_Listed records_.
■ ■ ■ ■
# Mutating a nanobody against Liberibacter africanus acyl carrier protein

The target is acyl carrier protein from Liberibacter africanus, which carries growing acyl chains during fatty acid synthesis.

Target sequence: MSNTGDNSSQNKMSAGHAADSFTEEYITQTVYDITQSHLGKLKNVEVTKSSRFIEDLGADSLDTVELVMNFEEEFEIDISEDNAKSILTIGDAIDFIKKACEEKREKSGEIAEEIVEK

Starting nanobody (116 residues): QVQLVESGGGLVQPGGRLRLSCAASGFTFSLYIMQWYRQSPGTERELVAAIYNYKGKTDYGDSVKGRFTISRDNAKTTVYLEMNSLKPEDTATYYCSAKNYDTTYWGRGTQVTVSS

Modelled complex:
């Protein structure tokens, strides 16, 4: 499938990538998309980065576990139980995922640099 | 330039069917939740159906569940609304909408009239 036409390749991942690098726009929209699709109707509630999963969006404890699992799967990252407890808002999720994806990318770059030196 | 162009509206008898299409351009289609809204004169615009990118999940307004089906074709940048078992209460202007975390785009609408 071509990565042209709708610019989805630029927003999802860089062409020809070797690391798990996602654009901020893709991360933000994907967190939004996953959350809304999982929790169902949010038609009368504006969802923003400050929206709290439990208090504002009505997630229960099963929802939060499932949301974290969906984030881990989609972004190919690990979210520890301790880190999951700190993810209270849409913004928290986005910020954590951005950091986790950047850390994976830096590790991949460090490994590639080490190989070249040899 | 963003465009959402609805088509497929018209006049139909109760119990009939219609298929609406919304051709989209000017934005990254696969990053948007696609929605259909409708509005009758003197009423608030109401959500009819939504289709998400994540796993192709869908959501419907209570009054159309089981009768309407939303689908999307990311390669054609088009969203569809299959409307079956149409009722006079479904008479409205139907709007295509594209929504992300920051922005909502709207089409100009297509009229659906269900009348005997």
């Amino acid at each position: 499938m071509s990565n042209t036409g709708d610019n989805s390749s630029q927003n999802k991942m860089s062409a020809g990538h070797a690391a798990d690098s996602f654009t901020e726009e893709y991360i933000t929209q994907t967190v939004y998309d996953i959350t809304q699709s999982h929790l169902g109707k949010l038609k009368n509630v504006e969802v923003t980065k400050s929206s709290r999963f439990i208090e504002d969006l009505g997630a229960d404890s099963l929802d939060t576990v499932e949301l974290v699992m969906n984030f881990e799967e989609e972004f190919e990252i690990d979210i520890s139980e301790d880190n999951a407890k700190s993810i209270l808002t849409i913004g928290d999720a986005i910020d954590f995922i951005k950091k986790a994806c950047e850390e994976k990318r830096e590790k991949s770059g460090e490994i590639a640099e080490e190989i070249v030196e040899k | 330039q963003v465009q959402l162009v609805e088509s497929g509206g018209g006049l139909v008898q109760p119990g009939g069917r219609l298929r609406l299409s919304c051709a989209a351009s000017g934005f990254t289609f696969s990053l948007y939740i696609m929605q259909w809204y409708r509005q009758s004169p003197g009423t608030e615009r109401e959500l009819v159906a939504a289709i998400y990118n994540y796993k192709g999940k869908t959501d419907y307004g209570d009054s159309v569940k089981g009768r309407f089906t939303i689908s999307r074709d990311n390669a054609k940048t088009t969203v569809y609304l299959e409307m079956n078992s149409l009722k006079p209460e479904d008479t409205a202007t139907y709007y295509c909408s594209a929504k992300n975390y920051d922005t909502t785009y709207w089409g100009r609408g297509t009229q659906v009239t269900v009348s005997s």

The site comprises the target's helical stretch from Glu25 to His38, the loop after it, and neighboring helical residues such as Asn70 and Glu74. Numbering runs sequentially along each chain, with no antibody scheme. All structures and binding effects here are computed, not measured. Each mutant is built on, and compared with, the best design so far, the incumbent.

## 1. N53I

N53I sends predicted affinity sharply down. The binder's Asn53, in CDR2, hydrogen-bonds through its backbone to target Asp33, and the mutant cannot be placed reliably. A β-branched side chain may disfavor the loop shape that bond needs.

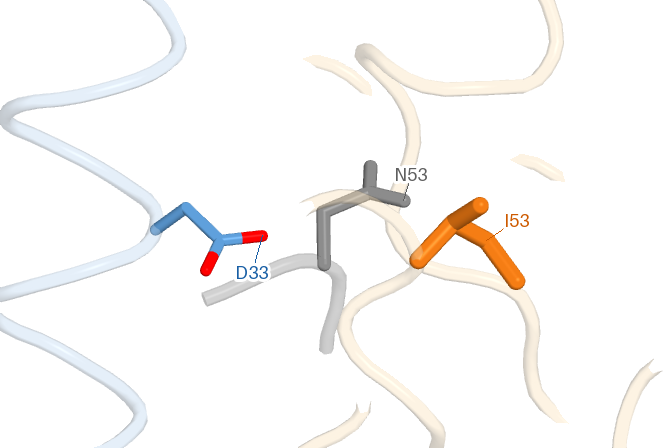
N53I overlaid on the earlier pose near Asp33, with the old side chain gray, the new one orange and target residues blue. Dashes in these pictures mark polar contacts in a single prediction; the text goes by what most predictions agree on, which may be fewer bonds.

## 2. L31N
■ ■ ■ ■
_To do_.
As you read the records above, find each line that contains "carrier" and copy it.

_Response area_.
# Mutating a nanobody against Liberibacter africanus acyl carrier protein
The target is acyl carrier protein from Liberibacter africanus, which carries growing acyl chains during fatty acid synthesis.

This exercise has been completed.